Results

Baseline characteristics

This study included 167 patients who received anti-PD1 treatment with pembrolizumab after failure of first-line chemotherapy. The clinical characteristics of the patients and relations with response on the first CT scan are summarized in Table 1. The mean age was 60.2 ±6.8 years; most of the patients were men (64%), and almost all patients exhibited an ECOG PS of 1 (98%). The lung was the most common metastatic site (73%), followed by pleural effusion (59%) and bone (40%). All patients were eligible for the examination of tumor PD-L1 expression, of which 13 patients (7.8%) had expression in more than 50%, 80 patients (47.9%) had expression in 25-49%, and 74 patients (44.3%) had expression in 1-24%. Of all the clinicopathological characteristics of the patients, only NLR2, PLR2 and the presence of sarcopenia were significantly related to the response on the first CT scan (Table 1).

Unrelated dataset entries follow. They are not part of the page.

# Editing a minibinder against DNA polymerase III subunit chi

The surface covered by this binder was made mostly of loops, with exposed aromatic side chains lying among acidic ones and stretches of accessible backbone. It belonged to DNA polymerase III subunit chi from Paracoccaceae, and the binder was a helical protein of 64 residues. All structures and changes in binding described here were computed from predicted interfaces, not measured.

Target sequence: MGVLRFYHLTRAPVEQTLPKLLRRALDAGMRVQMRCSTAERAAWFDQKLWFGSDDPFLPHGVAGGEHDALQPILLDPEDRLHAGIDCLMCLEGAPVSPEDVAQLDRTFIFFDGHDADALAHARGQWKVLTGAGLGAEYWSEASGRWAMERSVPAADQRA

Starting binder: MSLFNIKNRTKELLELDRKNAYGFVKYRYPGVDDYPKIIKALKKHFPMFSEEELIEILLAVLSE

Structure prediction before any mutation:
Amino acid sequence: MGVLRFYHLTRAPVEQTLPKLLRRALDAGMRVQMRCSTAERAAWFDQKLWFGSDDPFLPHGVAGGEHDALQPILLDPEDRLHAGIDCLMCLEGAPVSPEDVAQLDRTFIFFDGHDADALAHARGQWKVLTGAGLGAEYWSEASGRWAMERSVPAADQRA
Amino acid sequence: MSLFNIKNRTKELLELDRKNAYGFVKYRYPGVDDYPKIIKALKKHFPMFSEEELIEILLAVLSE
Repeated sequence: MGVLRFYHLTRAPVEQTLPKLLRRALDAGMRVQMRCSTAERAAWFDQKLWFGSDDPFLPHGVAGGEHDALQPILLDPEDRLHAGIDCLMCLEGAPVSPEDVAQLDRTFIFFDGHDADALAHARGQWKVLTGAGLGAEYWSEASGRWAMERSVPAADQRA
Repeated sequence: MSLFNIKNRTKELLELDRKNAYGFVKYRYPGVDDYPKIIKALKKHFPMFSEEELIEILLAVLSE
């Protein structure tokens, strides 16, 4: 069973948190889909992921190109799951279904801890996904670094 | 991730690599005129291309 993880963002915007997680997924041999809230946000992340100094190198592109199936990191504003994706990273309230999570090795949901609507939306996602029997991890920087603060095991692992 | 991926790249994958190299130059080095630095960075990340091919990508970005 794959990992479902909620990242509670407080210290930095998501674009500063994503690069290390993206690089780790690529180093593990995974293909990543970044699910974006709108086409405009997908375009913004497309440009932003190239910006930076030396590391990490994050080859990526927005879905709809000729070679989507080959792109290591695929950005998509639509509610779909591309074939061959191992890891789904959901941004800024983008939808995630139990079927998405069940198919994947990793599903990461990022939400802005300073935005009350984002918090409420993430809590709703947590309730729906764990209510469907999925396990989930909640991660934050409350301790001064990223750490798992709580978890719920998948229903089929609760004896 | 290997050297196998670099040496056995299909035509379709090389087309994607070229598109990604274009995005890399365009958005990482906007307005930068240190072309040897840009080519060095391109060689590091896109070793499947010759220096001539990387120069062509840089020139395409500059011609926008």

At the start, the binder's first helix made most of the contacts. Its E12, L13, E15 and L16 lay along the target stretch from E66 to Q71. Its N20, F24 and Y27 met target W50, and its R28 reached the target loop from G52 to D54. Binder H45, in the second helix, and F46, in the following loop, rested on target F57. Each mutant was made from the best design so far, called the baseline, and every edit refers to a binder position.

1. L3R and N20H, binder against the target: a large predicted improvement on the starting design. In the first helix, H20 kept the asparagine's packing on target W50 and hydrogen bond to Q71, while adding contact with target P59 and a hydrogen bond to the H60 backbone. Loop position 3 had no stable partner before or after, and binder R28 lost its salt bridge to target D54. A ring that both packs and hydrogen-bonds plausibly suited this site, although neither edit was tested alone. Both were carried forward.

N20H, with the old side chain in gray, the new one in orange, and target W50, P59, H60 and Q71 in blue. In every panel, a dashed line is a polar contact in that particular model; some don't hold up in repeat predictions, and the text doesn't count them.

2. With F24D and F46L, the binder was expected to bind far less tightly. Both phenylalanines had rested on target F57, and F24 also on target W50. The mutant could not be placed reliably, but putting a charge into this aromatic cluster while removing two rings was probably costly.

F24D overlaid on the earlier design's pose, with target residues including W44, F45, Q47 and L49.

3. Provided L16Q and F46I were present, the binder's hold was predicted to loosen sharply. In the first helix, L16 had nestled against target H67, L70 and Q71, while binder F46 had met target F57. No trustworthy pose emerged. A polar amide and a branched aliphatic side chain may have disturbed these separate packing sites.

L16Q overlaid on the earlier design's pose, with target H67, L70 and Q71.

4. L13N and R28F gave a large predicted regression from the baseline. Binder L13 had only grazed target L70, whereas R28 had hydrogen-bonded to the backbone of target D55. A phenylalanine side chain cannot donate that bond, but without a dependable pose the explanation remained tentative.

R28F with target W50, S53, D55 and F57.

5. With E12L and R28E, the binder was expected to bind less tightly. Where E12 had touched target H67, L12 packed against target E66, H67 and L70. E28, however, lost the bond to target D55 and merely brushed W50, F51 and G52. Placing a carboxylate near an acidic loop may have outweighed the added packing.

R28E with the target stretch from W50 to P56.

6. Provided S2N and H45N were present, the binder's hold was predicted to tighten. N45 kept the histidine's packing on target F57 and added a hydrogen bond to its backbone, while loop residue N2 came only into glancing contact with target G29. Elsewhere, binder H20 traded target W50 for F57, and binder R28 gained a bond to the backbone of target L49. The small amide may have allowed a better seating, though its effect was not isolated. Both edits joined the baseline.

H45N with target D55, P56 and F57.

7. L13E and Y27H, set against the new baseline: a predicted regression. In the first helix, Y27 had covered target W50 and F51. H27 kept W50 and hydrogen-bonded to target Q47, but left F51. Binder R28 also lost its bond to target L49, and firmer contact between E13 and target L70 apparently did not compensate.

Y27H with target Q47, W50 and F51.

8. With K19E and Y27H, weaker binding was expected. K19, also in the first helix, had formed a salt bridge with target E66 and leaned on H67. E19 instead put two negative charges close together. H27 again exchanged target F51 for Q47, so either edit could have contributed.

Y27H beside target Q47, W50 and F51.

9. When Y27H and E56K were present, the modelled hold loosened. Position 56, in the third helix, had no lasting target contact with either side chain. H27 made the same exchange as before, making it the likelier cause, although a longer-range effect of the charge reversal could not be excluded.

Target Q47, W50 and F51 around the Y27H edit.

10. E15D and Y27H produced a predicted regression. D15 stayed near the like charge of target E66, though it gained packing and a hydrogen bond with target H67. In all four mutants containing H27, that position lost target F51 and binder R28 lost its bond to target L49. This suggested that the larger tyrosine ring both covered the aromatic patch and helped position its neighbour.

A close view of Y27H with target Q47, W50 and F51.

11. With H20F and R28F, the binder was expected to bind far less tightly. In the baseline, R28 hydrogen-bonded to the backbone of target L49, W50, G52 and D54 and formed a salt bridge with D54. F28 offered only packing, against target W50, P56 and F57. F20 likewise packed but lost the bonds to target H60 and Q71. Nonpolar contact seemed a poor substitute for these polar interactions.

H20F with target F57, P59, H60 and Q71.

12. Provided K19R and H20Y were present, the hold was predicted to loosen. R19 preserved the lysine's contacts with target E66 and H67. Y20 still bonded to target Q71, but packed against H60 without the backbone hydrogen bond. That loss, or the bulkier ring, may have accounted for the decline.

Hematological biomarkers and their relation to response on the first CT scan

On the first CT scan after chemotherapy treatment, 15 (8.9%) patients showed progressive disease. After treatment with pembrolizumab on the first CT scan evaluation, these 15 patients were subdivided as follows: 8 hyperprogressors (HPs), 1 pseudoprogressor (PP) and 6 nonprogressors (NPs). These 15 patients had significantly higher NLR1 and PLR1 than the patients without progressive disease (7.49±2.8 vs 4.31±2.45; 283.3±96.5 vs 207±102.6, respectively). Twelve of them had an NLR>5, and at least 9 (∆PMMA was not available for 3) of them had ∆PMMA≥10%.
On the first CT scan after immunotherapy treatment, 45 (26.9%) patients showed progressive disease, and at least 25 (∆PMMA was not available for 7) of them had ∆PMMA≥10%. Of them, 16 patients (9.6%) were classified as HPs, 5 (2.9%) were classified as PPs, and the remaining 24 (14%) were classified as Ps. Patients with pseudoprogression were without any clinical deterioration and received further treatment with immunotherapy for another 8 weeks, when the control CT scan proved a partial response for 3 patients and stable disease for 2 patients; the response lasted for at least 6 months. Of all HPs, 15 (93%) had an NLR>5. HPs had higher mean values of NLR2, PLR2 and ∆NLR, but not higher ∆PLR values, than Ps or NPs (Table 2). There was no significant difference in hematological parameters between HPs and PPs, Ps and NPs, Ps and PPs, or NPs and PPs, except for NLR2, for which NPs had significantly lower values than PPs (Table 2).
ROC analysis was performed to explore the potential predictive role of these biomarkers, NLR2, PLR2, ΔNLR, and ΔPLR, as noninvasive biomarkers for discrimination between patients with or without HPD (Table 3). At the optimal cutoff values for NLR2, the biomarker could significantly and well distinguish between patients with or without HPD (AUC = 0.85, 95% CI: 0.75- 0.95, p < 0.001) with a sensitivity of 87.5% and a specificity of 68.9%. PLR2 also allowed significant but fair discrimination between patients with and without HPD (AUC = 0.79, 95% CI: 0.66- 0.92, p < 0.001) with a sensitivity of 75.0% and a specificity of 64.1% (Figure 1A and B). ΔNLR could also discriminate between patients with and without HPD, but poorly (Table 3). The Wilcoxon test showed that the ALC and APC did not change significantly from chemotherapy. Nevertheless, the ANC significantly differed between the first cycle of chemotherapy and the first pembrolizumab infusion. The McNemar test showed that the proportion of patients with an NLR>5 and a high PLR did not change significantly with chemotherapy treatment.
A significantly strong correlation was detected between NLR1 and PLR1 (rho=0.763) and NLR2 and PLR2 (rho=0.785), and a moderate correlation was detected between ΔNLR and ΔPLR (rho=0.465).